[Start of section]

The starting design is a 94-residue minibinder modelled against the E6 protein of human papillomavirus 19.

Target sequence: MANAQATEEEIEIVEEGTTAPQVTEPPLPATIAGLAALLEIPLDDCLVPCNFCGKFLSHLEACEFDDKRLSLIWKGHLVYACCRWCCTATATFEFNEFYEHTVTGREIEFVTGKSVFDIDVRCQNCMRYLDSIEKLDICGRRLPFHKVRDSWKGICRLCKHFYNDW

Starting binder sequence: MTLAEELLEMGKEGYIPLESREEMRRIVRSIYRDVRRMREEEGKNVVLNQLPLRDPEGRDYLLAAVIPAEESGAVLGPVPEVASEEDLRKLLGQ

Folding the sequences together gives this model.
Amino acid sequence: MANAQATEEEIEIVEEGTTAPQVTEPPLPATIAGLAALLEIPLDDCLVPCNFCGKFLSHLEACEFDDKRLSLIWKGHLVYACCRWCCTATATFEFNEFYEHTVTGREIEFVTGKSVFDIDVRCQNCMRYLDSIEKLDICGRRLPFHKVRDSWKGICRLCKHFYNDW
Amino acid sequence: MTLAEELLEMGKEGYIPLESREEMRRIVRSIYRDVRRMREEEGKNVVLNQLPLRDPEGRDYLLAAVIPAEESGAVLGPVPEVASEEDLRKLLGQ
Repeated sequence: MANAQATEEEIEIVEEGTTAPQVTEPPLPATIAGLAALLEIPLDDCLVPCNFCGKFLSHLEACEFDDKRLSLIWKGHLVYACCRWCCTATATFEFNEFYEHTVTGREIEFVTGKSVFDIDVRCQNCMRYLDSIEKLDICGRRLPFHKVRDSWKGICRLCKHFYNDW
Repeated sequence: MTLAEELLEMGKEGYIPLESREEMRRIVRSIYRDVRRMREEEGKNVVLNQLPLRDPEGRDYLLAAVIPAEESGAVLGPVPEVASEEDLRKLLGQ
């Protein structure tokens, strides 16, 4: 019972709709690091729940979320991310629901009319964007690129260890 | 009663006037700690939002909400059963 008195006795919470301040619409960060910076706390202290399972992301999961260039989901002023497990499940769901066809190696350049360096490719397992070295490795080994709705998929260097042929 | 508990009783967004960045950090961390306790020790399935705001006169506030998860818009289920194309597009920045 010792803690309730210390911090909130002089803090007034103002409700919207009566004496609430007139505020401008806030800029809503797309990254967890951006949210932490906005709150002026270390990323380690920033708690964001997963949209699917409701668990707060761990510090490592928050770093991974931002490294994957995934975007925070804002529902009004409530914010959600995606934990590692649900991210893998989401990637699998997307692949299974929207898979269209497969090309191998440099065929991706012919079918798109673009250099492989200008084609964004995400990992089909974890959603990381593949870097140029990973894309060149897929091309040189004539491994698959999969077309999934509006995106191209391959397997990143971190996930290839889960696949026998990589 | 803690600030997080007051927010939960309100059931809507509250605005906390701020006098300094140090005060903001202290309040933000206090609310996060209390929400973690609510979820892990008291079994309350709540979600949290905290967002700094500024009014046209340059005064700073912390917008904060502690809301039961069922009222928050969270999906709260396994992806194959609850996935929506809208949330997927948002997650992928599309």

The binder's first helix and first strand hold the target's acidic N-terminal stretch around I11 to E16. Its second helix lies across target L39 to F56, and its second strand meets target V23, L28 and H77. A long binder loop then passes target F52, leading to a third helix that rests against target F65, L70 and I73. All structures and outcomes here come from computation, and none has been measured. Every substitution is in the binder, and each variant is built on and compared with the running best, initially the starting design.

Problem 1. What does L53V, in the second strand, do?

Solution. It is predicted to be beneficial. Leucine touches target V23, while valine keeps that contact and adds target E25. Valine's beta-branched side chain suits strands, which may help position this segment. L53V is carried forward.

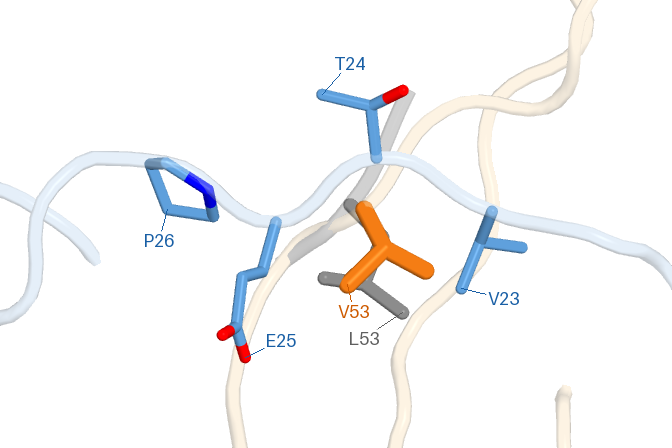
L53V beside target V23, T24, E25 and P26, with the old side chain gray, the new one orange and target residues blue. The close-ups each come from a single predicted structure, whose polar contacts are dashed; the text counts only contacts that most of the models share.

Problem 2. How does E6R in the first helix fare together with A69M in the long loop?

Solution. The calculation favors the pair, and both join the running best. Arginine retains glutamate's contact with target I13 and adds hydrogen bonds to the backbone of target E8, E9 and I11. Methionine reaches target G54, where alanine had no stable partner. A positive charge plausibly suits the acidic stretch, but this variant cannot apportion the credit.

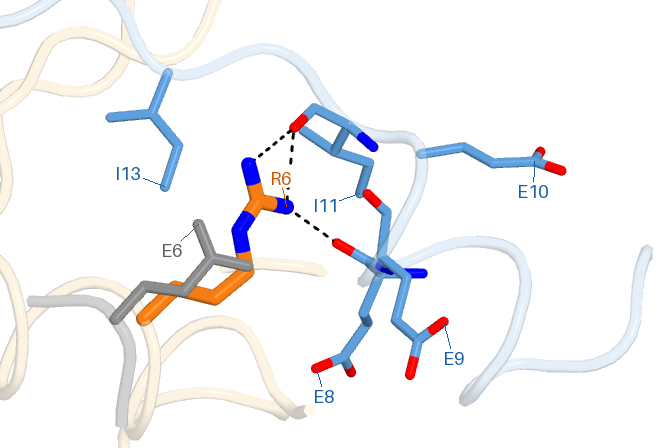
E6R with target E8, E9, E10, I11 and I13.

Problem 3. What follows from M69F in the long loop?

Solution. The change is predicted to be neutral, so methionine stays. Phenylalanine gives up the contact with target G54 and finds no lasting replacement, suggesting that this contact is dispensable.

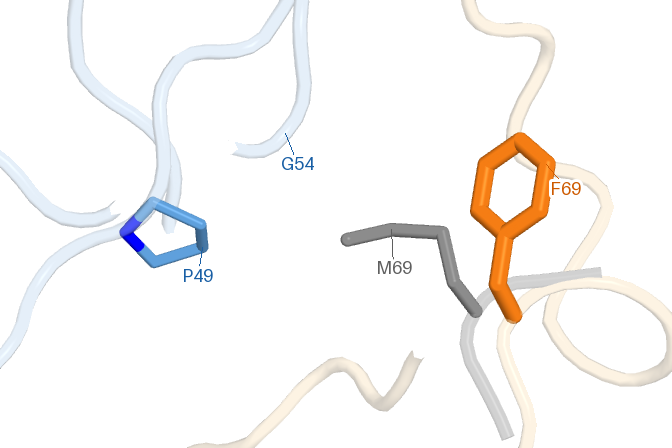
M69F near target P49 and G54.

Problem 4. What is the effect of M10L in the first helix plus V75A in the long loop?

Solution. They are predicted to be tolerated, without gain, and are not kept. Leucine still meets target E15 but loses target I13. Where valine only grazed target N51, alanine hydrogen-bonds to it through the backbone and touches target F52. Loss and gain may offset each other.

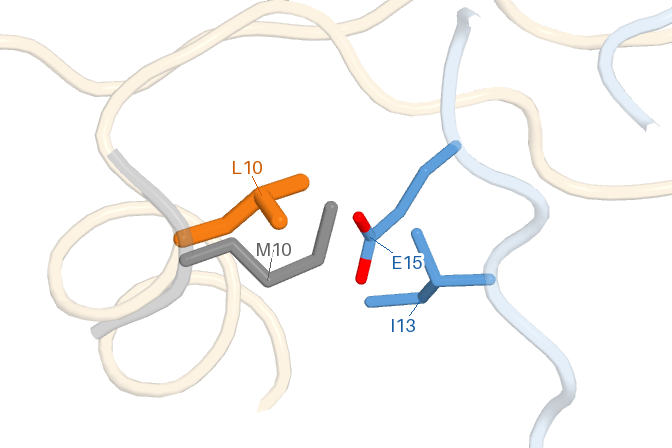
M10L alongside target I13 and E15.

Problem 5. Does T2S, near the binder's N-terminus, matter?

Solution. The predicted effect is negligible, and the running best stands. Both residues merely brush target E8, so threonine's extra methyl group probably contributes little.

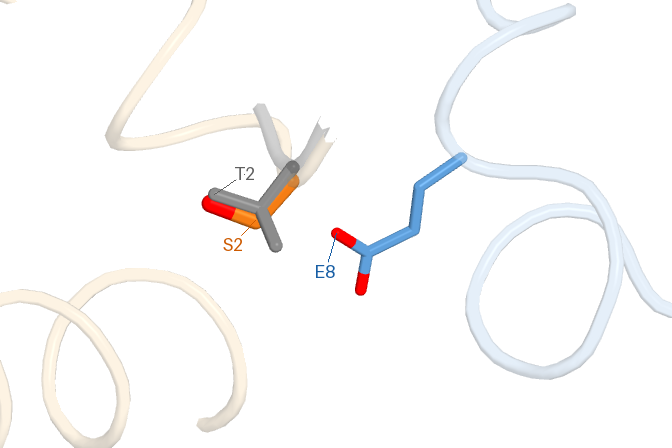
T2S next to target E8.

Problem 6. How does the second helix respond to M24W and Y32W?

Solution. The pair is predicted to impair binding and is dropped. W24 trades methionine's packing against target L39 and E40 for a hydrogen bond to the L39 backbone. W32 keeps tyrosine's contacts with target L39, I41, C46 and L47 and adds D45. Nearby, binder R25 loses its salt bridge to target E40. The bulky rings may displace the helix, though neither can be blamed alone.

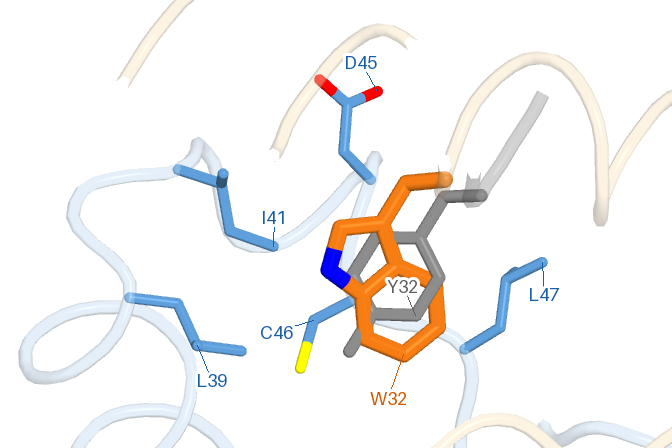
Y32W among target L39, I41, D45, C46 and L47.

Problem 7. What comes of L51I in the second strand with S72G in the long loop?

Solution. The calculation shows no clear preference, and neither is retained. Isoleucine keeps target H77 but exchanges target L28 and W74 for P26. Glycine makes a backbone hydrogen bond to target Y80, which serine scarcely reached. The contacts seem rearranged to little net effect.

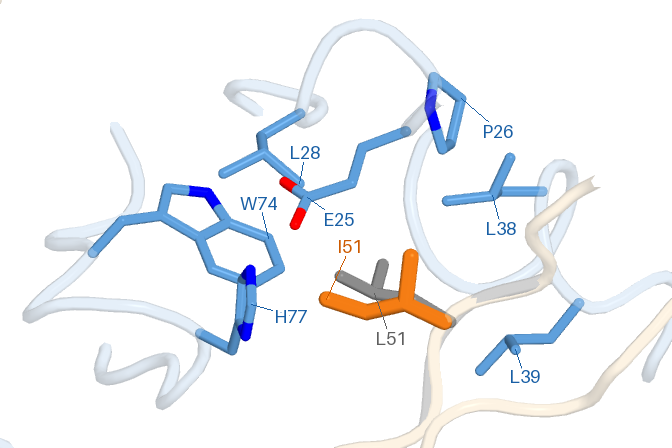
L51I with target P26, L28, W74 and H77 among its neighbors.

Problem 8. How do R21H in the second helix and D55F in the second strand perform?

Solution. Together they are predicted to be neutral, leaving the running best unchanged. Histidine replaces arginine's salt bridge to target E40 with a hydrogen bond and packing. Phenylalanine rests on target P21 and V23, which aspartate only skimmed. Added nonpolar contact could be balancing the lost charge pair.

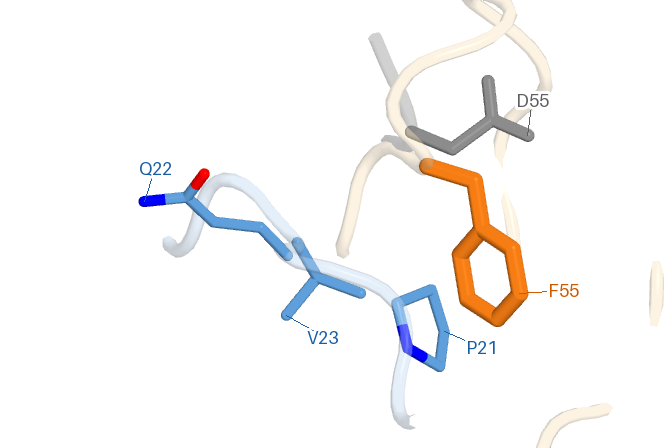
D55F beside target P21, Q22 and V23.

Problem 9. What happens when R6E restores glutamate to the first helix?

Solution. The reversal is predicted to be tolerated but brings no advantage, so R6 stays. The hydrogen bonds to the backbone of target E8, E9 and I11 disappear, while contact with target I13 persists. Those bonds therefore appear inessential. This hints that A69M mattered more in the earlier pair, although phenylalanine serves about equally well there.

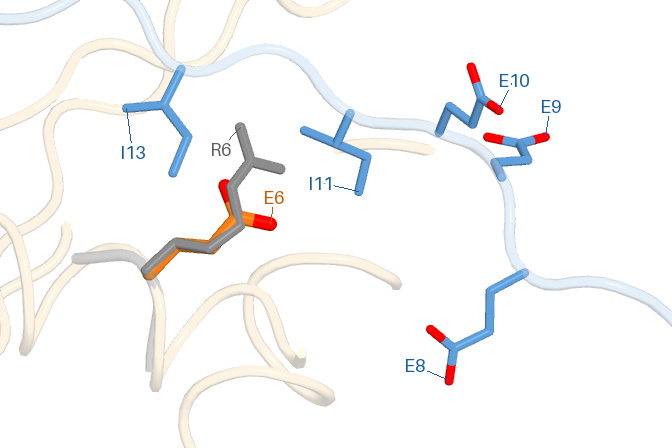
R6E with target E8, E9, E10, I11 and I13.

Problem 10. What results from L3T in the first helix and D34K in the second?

[End of section]

Among the lines in the material above, some may hold "little". State how many do, and add nothing.

2